Interestingly, the Retry agent significantly improved performance across all LLMs. As a result, it appears that even the mere knowledge that the agent previously made a mistake improves the agent’s performance while re-answering the question. We hypothesize that this is either the result of the agent being more diligent in its second attempt or choosing the second most likely answer based on its re-answer CoT. Further investigation will be required to answer this question.
4.2 Limitations
First, the LLM agent we created for this experiment only solved a single-step problem. The real value in LLM agents is their ability to solve complex multi-step problems by iteratively choosing actions that lead them toward their goal. As a result, this experiment does not fully demonstrate the potential of self-reflecting LLM agents.
Second, API response errors may have introduced a small amount of error into our results. API errors typically occurred when content-safety filters were triggered by the questions being asked. In most cases, this may have amounted to an error in reporting an agent’s accuracy of less than 1%. However, in the case of the Gemini 1.0 Pro and Mistral Large models, this error could be as high as 2.8%.
Third, the top-performing LLMs scored above 90% accuracy for most exams. As a result, the increase in scores for the top exams was compressed near the upper limit of 100% (i.e., a perfect score). This compression effect makes it difficult to accurately assess the performance increase. As a result, our analysis would benefit from exams with a higher level of difficulty.
Finally, for all models and agents, the LSAT-AR (Analytical Reasoning) exam was the most difficult and also the most benefited by self-reflection. This large increase in performance from a single exam had the potential to skew the aggregate results across all exams. Using a set of exams with more uniform difficulty would eliminate this skewness.
4.3 Implications
Our research builds upon prior work on LLM agents and self-reflection.
It has practical implications for AI engineers who are building agentic LLM systems. Agents that can self-reflect on their own mistakes based on error signals from the environment can learn to avoid similar mistakes in the future.
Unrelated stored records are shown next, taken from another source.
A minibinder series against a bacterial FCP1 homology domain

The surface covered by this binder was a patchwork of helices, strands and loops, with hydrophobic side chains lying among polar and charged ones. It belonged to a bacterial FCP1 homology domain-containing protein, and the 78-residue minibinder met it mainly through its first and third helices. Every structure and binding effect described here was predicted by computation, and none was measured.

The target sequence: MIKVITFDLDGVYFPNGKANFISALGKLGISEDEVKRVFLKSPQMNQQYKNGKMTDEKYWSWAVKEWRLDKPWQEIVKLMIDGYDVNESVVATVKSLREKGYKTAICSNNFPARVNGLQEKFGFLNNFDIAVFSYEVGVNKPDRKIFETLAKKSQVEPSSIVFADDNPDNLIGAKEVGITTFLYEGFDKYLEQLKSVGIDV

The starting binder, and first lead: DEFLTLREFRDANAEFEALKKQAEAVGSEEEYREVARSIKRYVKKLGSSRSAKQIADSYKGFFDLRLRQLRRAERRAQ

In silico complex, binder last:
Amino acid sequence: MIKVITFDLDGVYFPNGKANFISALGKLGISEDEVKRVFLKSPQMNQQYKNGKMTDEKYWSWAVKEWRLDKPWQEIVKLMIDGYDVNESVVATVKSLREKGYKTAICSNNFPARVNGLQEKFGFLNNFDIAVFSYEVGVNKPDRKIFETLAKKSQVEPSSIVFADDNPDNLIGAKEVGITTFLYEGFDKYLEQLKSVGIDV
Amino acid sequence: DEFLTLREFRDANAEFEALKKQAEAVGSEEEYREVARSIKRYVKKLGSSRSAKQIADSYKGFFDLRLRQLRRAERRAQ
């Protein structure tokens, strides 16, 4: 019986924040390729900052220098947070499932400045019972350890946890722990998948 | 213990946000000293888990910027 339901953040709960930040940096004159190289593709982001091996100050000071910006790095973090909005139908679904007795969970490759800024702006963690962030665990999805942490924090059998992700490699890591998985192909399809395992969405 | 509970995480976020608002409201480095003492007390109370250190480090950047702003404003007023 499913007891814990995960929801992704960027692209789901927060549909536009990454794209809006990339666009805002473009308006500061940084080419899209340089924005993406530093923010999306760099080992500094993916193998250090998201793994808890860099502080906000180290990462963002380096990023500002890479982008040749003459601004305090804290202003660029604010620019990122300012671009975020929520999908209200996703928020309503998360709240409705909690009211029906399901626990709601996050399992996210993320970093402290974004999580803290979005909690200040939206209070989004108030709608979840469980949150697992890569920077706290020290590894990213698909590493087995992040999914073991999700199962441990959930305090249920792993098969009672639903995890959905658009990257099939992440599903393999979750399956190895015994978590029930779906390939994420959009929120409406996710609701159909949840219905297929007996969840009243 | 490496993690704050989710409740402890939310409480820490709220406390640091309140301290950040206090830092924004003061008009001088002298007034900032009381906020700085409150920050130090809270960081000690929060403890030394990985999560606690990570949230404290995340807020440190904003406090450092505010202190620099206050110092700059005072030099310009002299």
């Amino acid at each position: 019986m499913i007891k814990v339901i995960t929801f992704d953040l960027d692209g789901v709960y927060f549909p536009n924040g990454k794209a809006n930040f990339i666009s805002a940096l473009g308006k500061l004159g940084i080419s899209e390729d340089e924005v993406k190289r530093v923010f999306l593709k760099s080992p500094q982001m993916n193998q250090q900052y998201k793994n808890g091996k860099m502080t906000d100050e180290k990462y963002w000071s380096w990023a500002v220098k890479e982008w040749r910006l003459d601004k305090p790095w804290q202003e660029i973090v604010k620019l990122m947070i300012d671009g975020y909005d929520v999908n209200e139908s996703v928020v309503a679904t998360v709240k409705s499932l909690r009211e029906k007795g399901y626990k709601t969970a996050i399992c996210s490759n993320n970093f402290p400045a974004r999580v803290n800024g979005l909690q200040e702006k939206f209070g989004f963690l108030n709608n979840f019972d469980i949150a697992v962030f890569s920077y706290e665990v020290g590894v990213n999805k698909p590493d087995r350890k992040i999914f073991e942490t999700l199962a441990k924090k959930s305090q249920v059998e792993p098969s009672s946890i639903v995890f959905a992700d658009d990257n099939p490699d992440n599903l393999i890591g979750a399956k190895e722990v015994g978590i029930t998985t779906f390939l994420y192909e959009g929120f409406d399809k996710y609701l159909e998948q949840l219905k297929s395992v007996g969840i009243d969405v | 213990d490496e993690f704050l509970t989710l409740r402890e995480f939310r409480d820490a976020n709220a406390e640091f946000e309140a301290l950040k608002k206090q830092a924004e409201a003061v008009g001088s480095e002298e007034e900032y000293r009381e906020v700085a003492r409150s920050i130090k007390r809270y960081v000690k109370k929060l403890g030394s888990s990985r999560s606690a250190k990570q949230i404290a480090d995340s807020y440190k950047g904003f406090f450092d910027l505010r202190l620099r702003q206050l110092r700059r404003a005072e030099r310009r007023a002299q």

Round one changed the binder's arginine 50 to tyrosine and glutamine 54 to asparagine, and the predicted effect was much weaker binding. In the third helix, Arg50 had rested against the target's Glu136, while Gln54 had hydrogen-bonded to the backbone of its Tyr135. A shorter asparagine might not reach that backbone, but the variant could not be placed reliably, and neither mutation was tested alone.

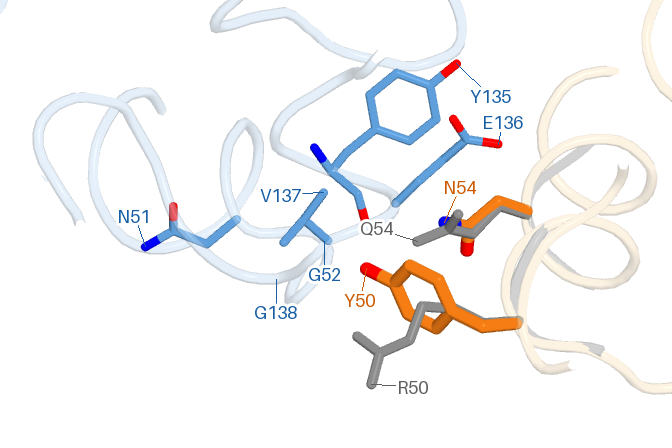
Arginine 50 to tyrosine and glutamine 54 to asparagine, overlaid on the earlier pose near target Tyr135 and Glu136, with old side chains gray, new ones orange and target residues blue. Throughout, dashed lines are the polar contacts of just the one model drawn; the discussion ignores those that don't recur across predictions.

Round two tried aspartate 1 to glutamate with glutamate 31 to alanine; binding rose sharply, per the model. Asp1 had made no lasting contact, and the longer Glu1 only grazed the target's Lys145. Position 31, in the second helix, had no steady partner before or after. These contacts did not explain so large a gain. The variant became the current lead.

This will also help prevent the common issue of agents getting stuck in unproductive loops because they continue repeating the same mistake indefinitely.
In addition, our research has theoretical implications for AI researchers studying metacognition in LLMs. If LLMs are able to self-reflect on their own CoT, other similar metacognitive processes may also be leveraged to improve their performance.
4.4 Future Research
First, we recommend repeating this experiment using a more complex set of problems. Using problems as difficult or more difficult than the LSAT-AR exam would better reflect the performance improvement from self-reflection by avoiding compression of the scores around 100% accuracy.
Second, we recommend performing an experiment using multi-step problems. This would allow the agents to receive feedback from their environment after each step to use as external signals for error correction. It would also demonstrate the potential of self-reflection on long-horizon problems.
Third, we recommend repeating this experiment while providing the agents with access to external tools. This would allow us to see how error signals from the tools benefit self-reflection. For example, we could observe how an agent adapts to compiler errors from a Python interpreter or low-rank search results from a search engine.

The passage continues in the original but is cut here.